START RECORDS TO USE

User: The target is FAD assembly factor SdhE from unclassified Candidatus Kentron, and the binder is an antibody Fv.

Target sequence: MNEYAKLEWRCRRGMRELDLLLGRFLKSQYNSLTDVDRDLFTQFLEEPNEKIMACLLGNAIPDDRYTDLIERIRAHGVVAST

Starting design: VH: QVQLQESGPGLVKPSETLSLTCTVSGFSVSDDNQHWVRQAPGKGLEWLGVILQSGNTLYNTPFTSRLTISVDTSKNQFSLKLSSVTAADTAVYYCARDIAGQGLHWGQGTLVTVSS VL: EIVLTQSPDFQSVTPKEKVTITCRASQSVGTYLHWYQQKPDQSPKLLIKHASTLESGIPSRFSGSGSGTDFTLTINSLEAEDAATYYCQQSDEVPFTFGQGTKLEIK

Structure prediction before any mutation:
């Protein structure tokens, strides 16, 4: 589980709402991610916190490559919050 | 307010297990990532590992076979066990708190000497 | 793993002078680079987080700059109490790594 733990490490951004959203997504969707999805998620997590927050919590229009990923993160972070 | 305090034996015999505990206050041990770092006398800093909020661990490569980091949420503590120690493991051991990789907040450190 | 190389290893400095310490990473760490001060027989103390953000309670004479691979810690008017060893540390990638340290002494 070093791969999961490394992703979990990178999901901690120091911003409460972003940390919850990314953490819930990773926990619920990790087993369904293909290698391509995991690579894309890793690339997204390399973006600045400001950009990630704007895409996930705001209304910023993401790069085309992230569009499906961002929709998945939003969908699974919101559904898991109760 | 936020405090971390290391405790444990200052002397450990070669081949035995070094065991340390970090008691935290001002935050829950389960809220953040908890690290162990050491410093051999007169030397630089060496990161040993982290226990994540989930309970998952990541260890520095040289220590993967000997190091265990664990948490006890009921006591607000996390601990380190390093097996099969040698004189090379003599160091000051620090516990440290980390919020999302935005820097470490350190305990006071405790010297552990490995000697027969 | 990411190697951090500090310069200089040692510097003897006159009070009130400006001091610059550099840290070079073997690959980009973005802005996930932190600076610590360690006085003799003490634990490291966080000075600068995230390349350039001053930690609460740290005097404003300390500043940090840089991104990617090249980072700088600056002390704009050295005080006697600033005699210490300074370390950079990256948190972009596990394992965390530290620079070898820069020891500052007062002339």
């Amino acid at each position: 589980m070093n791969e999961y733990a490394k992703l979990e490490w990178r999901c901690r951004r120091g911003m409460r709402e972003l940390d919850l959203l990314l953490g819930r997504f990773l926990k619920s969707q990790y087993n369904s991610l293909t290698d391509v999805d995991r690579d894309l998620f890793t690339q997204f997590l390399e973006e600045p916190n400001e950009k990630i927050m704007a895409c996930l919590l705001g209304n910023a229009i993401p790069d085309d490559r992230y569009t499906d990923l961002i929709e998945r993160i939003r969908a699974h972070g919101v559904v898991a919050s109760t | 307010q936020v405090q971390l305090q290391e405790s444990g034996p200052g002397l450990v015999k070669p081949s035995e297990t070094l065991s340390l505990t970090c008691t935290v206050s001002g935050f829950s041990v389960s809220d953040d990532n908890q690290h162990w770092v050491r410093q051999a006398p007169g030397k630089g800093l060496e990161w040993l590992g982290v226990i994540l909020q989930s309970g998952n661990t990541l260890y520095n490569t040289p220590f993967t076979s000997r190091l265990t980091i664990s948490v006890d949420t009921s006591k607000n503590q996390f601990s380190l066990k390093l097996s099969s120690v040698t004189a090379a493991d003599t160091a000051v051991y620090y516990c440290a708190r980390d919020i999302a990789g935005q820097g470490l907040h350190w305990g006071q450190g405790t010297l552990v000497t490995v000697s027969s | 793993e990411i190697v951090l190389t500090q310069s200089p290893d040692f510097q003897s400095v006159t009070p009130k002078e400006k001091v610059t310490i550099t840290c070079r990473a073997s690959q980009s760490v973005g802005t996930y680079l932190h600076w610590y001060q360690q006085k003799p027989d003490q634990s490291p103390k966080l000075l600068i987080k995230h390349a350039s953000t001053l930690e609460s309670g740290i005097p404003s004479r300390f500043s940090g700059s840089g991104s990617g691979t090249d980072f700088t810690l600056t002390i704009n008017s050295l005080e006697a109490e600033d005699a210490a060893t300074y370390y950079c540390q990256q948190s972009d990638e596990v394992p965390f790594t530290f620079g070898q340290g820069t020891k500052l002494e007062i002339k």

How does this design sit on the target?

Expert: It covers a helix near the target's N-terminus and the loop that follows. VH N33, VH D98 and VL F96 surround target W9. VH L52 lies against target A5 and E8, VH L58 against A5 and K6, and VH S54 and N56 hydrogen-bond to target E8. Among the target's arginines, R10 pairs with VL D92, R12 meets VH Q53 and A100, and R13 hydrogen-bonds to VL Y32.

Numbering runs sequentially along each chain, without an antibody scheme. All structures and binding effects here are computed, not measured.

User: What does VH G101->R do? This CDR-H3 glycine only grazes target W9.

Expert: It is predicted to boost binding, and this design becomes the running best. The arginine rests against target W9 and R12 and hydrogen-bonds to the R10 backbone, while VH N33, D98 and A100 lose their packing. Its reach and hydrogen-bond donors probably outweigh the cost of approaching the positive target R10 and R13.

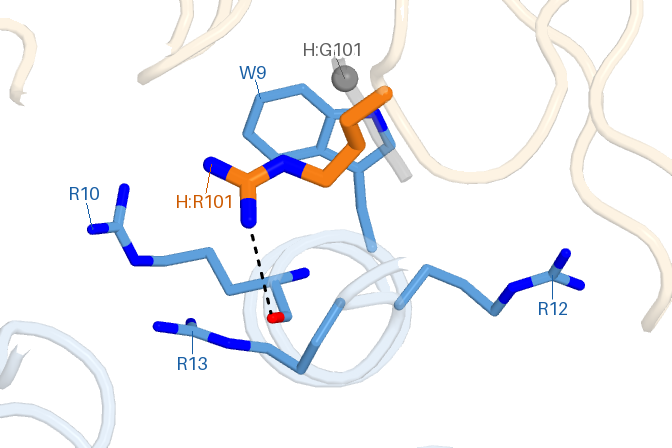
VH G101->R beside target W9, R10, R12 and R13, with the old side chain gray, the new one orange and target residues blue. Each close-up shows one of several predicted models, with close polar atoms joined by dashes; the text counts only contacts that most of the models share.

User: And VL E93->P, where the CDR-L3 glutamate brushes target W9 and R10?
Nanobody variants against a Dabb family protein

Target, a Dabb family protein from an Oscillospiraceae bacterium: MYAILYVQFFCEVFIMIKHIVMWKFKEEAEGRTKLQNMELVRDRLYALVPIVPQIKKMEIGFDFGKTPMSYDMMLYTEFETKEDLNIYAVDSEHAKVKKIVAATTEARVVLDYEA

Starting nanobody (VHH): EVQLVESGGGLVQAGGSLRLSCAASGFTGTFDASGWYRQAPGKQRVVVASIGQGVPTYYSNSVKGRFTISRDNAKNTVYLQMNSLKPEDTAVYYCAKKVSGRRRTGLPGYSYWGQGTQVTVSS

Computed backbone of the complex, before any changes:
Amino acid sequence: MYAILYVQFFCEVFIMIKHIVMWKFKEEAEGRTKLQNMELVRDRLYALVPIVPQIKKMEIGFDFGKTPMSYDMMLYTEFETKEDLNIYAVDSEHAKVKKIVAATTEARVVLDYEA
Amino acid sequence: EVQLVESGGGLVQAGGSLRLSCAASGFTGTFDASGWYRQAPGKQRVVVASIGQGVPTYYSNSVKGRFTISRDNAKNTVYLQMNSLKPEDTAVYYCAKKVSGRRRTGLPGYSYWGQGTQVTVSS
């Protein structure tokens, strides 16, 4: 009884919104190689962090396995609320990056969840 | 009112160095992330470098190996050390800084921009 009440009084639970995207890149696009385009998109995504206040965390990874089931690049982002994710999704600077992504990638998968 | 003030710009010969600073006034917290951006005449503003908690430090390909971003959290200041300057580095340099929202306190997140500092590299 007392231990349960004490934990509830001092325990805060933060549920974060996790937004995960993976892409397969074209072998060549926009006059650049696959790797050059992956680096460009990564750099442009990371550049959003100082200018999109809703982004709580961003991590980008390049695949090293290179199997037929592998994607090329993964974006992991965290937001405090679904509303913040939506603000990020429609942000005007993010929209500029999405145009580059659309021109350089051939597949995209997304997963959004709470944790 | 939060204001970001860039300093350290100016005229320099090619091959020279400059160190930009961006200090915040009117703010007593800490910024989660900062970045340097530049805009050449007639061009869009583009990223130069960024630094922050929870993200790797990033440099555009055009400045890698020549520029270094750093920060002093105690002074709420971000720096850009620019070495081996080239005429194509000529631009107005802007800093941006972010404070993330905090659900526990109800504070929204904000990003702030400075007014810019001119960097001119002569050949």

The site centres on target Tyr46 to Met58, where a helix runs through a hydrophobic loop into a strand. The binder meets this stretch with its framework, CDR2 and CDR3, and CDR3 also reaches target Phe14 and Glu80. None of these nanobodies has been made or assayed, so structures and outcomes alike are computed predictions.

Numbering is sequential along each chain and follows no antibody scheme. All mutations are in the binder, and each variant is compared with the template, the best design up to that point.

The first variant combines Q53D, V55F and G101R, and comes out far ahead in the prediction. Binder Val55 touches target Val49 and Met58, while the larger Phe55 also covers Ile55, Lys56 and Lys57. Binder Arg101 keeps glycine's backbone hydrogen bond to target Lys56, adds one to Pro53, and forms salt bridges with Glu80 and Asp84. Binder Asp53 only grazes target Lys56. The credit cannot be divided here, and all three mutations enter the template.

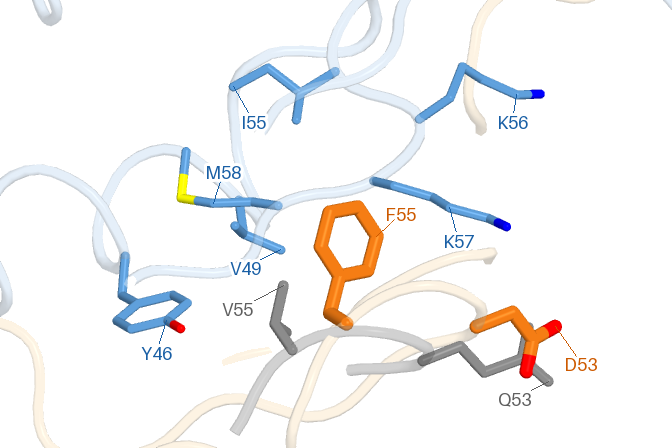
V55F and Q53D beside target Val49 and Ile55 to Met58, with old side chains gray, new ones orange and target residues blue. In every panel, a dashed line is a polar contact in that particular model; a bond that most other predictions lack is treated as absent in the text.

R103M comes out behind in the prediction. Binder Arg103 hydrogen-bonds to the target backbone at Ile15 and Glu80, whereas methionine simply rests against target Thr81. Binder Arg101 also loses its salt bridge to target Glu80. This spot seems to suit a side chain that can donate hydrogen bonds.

END RECORDS TO USE

- _TO DO_
In the entries above, find each line with "binding" and copy it.

- _FINISHED EXERCISE_
Numbering runs sequentially along each chain, without an antibody scheme. All structures and binding effects here are computed, not measured.
Expert: It is predicted to boost binding, and this design becomes the running best. The arginine rests against target W9 and R12 and hydrogen-bonds to the R10 backbone, while VH N33, D98 and A100 lose their packing. Its reach and hydrogen-bond donors probably outweigh the cost of approaching the positive target R10 and R13.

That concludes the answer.